There is absolutely no justification to continue with the same tax component. Such extortionate oil taxes cannot be justified today. Global crude oil rate is moderate, dollar to rupee exchange rate is more or less the same as before, oil marketing companies are not under heavy debt or financial stress or making losses, fuel subsidies are far from a problem now unlike in the past — all the excuses given earlier to justify extremely high taxes on oil are not applicable today.
Another excuse — that prices are not in the government’s control and in fact decided by the market — are quite farcical. Oil prices are frozen at regular intervals on the government‘s direction during elections — whether it was during 2017 assembly elections in Punjab, Goa, Uttarakhand, Uttar Pradesh and Manipur in April, Gujarat assembly election in late 2017, Karnataka election in 2018 or general elections in 2019.
In fact, we should expect the same freezing to be in place by end of the next week as elections in West Bengal, Puducherry, Assam, Tamil Nadu and Kerala kick off by end of March.
The economy is returning to pre-Covid-19 normalcy. Inflation is at 4 per cent.
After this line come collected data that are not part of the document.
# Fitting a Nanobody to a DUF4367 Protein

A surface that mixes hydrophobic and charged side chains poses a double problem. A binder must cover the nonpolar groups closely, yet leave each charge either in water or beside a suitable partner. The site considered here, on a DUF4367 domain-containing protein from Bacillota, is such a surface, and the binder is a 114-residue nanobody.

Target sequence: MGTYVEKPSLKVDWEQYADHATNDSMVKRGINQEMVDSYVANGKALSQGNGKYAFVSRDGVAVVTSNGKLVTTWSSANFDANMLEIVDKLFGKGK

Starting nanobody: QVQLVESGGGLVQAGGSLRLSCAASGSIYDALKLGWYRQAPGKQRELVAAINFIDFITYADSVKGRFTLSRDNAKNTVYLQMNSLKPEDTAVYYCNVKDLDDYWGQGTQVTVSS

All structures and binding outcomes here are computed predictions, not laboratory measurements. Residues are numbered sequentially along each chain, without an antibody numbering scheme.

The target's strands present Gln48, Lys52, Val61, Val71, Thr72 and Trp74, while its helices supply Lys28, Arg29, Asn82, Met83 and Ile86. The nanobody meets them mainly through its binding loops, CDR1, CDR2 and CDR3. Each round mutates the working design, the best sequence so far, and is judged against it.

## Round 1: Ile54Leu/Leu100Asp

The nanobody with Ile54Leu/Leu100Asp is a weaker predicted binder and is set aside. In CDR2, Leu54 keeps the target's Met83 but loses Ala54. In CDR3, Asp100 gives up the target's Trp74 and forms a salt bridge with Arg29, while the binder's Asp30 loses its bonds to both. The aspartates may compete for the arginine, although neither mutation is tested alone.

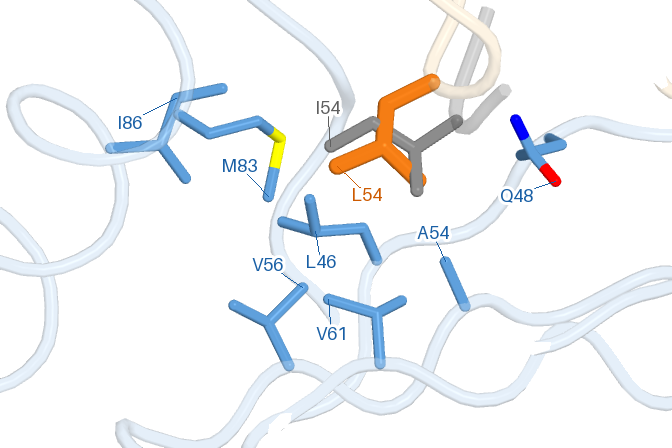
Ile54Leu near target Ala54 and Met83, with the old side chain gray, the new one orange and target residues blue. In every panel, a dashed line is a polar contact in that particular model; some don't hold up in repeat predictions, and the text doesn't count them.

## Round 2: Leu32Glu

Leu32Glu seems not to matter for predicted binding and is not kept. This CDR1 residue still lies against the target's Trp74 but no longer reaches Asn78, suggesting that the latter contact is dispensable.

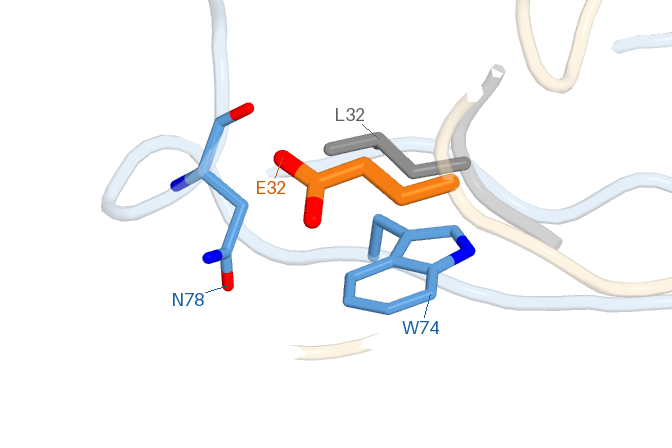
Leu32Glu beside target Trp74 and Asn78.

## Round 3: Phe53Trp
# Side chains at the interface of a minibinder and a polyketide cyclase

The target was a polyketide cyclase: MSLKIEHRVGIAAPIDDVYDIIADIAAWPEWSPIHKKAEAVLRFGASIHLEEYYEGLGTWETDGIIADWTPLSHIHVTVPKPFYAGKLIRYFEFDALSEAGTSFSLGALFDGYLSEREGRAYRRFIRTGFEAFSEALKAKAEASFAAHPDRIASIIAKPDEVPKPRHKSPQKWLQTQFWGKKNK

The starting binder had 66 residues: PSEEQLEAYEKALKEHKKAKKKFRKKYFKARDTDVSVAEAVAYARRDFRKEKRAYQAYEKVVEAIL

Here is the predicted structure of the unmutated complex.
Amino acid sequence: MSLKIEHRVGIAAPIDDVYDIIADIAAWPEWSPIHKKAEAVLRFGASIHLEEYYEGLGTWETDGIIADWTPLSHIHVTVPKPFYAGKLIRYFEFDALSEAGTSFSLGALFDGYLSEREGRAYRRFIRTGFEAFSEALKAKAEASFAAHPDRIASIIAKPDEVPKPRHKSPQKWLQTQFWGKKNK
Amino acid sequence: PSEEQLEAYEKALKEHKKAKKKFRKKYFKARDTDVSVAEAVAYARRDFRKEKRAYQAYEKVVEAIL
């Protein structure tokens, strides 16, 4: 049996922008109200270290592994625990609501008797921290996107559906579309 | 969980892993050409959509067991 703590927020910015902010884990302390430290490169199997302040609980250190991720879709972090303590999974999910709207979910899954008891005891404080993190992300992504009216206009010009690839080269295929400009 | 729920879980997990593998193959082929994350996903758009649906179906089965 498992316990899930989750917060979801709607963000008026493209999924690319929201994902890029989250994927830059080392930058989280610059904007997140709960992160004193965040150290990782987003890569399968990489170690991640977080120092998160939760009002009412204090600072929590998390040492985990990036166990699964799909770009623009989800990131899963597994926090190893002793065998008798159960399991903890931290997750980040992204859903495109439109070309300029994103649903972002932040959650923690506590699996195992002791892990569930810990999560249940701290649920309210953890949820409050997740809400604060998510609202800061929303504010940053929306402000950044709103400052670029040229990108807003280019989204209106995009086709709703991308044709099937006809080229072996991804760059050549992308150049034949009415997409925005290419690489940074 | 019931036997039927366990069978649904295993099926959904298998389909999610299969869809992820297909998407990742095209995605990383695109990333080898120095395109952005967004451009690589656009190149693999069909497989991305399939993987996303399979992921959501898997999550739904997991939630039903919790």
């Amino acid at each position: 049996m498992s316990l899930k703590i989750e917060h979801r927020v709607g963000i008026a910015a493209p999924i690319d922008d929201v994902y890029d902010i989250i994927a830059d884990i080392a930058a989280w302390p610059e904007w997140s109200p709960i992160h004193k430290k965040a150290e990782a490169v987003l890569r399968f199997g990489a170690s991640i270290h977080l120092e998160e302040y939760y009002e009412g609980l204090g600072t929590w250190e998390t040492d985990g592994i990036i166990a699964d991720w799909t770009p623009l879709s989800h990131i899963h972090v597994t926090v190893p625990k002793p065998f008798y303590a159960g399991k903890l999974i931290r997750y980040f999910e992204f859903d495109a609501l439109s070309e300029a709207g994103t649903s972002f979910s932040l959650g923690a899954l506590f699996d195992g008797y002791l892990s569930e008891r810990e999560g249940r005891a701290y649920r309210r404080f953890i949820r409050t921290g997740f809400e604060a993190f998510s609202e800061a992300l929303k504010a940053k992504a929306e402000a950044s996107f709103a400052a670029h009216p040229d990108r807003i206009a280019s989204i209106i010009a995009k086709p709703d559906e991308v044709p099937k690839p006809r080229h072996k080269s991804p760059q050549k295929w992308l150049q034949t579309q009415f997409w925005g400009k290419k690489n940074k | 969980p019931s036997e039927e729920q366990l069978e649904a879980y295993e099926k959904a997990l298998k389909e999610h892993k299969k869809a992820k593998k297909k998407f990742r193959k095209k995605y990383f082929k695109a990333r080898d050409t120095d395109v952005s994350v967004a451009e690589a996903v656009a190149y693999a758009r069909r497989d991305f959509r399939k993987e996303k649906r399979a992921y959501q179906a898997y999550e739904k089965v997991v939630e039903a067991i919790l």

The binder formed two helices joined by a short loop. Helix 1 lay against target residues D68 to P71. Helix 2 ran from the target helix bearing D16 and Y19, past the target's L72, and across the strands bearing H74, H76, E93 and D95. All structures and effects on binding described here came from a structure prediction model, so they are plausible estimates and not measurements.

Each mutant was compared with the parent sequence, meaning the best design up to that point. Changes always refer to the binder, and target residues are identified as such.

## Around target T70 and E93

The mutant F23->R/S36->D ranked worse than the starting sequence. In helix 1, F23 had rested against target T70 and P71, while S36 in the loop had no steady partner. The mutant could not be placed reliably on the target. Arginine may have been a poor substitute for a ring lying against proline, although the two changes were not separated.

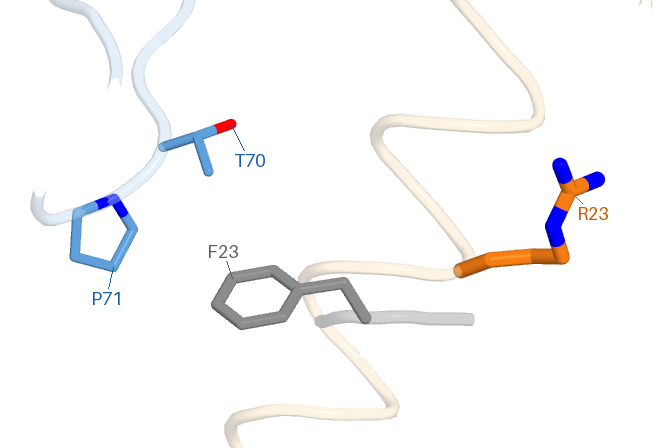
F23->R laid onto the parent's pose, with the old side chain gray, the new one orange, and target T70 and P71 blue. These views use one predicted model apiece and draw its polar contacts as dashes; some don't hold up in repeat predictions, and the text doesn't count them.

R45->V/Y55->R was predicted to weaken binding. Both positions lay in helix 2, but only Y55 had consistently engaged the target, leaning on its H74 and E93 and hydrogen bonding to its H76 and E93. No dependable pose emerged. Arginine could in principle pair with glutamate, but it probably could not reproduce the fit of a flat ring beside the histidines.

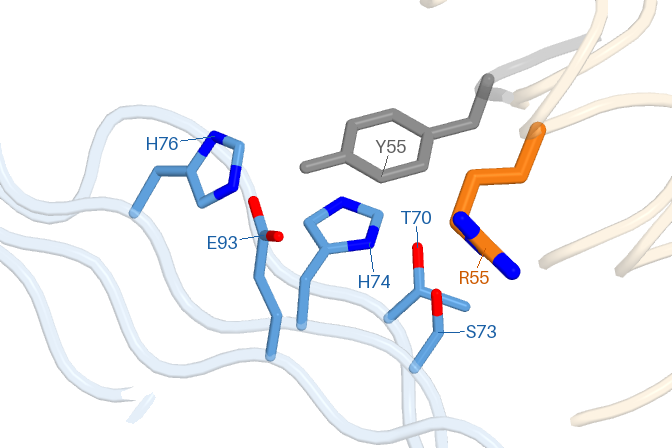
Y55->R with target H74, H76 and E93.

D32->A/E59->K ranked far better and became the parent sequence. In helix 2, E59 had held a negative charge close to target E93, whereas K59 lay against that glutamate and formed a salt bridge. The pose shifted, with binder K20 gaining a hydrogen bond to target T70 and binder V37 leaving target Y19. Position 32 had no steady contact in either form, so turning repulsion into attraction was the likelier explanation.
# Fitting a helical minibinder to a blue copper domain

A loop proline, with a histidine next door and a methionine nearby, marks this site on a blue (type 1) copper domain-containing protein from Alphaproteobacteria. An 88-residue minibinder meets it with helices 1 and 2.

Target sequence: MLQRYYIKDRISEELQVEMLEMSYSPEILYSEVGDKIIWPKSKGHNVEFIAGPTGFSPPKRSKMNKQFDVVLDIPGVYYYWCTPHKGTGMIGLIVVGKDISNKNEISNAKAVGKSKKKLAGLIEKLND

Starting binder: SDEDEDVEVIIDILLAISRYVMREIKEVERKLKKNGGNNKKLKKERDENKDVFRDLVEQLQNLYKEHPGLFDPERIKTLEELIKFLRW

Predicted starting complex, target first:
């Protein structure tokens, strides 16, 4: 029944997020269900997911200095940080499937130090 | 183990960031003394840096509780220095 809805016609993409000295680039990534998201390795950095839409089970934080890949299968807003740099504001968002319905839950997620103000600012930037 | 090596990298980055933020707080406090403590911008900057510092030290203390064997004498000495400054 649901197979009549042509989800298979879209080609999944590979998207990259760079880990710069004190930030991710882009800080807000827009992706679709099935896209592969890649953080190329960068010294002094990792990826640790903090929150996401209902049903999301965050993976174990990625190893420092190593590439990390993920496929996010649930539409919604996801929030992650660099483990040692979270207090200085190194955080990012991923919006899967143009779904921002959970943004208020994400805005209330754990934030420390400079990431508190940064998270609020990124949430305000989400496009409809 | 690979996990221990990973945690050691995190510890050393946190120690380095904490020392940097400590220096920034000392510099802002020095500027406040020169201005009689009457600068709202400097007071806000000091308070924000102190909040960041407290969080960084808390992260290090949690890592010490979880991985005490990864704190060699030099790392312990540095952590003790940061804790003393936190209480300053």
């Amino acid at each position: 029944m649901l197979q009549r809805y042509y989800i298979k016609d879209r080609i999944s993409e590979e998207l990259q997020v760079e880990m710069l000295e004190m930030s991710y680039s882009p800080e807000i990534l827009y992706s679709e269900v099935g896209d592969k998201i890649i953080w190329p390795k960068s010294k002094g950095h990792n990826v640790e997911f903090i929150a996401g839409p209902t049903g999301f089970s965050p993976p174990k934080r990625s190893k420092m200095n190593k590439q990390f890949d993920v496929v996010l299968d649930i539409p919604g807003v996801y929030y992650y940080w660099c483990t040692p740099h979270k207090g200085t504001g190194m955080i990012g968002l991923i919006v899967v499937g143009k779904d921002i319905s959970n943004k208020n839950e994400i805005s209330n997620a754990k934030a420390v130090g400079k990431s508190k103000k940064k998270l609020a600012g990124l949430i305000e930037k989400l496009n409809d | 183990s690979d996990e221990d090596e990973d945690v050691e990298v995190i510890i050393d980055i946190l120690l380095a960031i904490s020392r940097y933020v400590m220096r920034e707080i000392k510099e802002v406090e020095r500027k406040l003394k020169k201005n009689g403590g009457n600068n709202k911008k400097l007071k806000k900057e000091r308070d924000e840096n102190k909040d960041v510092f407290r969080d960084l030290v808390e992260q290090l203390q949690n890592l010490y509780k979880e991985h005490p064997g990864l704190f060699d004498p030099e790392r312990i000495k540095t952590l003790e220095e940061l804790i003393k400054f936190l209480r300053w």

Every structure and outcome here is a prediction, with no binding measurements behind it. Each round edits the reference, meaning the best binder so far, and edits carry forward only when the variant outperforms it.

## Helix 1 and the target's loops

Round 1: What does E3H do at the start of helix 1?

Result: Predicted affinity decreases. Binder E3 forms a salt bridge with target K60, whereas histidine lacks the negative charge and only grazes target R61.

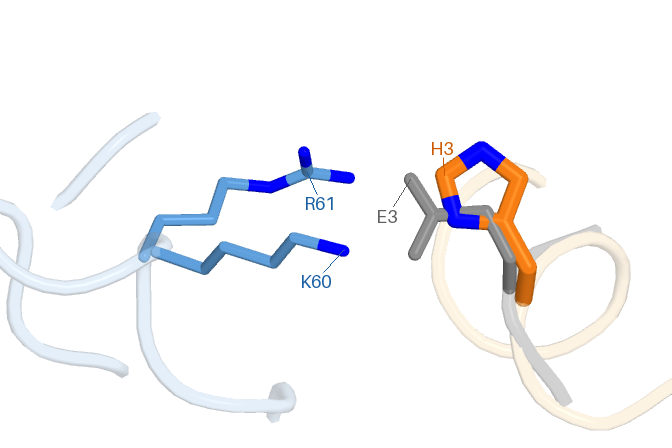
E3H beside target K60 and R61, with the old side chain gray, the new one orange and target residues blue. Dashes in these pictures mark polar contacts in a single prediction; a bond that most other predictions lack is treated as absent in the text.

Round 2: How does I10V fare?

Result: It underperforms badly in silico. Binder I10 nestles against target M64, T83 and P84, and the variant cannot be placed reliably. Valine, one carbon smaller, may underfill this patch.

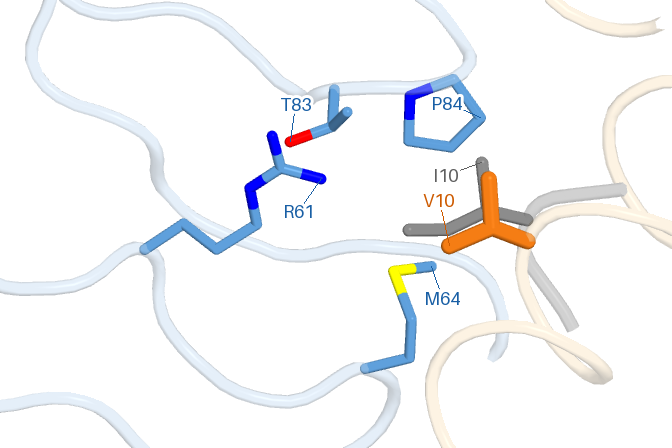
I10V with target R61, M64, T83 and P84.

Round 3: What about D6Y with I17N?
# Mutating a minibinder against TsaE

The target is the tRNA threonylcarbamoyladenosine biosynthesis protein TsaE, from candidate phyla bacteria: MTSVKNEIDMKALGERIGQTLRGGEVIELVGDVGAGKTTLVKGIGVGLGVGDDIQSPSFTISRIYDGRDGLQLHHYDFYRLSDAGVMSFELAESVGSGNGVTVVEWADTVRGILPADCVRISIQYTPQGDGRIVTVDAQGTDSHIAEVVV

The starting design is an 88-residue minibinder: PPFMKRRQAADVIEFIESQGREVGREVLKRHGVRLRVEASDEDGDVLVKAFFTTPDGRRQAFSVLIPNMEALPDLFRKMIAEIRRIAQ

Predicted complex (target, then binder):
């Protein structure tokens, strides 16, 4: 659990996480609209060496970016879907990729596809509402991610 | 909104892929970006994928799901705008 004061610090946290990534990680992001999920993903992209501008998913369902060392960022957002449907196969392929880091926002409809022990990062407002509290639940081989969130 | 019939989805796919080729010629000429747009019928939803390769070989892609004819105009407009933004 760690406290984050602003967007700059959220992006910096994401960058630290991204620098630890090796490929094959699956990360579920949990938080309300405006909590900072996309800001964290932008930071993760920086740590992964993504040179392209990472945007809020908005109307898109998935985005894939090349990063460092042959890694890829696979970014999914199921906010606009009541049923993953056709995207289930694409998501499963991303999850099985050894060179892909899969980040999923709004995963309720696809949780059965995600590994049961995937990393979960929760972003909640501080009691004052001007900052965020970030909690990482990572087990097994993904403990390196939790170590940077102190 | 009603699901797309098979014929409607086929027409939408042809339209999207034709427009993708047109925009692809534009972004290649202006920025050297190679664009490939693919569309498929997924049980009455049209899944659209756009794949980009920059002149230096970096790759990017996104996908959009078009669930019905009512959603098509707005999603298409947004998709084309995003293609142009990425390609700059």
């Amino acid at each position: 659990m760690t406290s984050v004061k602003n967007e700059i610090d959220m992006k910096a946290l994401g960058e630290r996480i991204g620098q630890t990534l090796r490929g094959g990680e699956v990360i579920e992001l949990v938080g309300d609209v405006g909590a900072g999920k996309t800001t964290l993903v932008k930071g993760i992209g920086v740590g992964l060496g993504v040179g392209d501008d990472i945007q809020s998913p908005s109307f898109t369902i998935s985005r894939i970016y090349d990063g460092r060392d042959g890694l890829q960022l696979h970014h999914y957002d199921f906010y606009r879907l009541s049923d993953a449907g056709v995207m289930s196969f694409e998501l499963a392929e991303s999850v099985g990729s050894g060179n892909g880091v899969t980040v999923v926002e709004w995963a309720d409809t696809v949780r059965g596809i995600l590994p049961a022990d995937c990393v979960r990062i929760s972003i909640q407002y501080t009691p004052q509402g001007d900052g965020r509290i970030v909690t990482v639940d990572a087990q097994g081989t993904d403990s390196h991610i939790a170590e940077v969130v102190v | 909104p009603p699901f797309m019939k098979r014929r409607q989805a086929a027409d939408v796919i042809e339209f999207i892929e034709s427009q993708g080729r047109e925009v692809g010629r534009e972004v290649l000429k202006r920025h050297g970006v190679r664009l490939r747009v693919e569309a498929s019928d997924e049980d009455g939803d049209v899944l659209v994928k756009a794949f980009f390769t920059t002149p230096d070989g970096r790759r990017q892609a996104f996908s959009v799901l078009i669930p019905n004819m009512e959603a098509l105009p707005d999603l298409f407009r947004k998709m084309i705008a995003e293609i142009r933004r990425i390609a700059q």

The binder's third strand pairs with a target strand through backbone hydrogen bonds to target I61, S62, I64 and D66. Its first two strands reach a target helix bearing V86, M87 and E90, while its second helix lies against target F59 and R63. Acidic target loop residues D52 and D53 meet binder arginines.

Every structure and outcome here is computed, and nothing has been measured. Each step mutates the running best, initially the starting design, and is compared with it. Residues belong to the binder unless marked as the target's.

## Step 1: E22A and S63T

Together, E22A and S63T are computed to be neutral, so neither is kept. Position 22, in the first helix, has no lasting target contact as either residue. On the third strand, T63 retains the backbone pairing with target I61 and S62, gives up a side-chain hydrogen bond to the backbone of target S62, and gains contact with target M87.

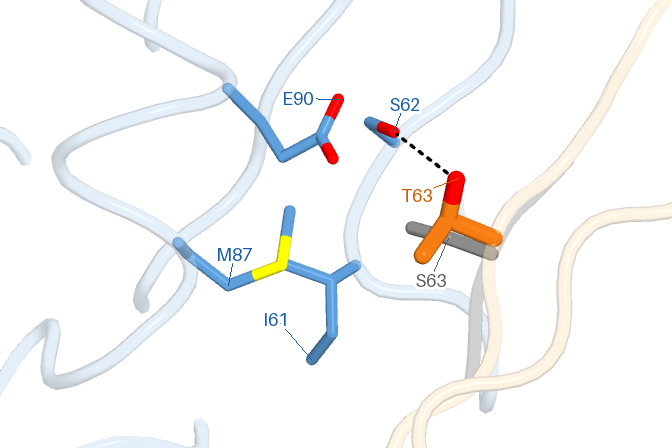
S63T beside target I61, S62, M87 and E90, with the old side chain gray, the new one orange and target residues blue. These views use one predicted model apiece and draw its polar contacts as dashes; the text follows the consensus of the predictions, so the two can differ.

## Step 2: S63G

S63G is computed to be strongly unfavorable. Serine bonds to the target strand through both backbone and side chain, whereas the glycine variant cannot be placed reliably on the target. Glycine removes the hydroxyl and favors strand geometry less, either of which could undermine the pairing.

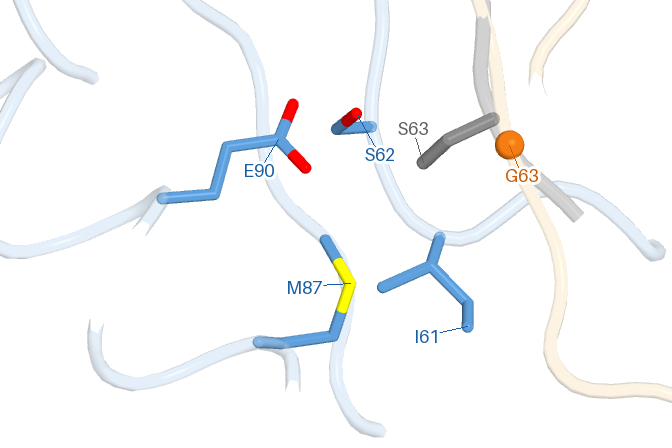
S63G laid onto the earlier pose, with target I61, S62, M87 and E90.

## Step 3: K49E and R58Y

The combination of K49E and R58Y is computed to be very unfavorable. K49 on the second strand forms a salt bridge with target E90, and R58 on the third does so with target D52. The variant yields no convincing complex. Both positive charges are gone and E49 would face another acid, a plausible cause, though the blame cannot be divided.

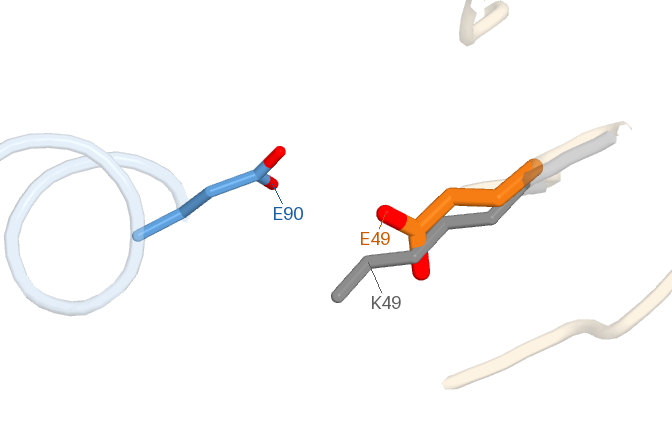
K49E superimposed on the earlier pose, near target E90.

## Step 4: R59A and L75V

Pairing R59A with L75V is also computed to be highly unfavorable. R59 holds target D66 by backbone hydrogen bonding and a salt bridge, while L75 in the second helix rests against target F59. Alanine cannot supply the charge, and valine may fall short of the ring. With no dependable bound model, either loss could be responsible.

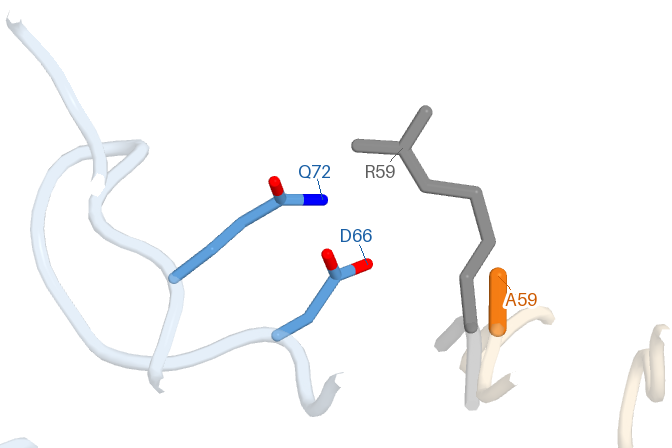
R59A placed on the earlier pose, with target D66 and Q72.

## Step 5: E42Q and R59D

There is no reason why the excise duty shouldn’t be cut to pre lockdown levels — both by the Centre and states.
As per a report by the ICICI securities, if excise duty is cut by Rs 8.5 per litre, the FY22 budget estimate can still be met.
In fact, the Centre should right away announce this much reduction along with the BJP ruled state governments giving additional cut of Rs 4-Rs 5 bringing petrol to below Rs 80 level. This will build pressure on non-BJP ruled states to also slash VAT.
The political genius of Prime Minister Narendra Modi has been that he never allows buildup of public resentment against him or his government. Oil prices are a thorny issue and they are starting to sting the public badly. It’s time he took the lead and drastically cut fuel taxes.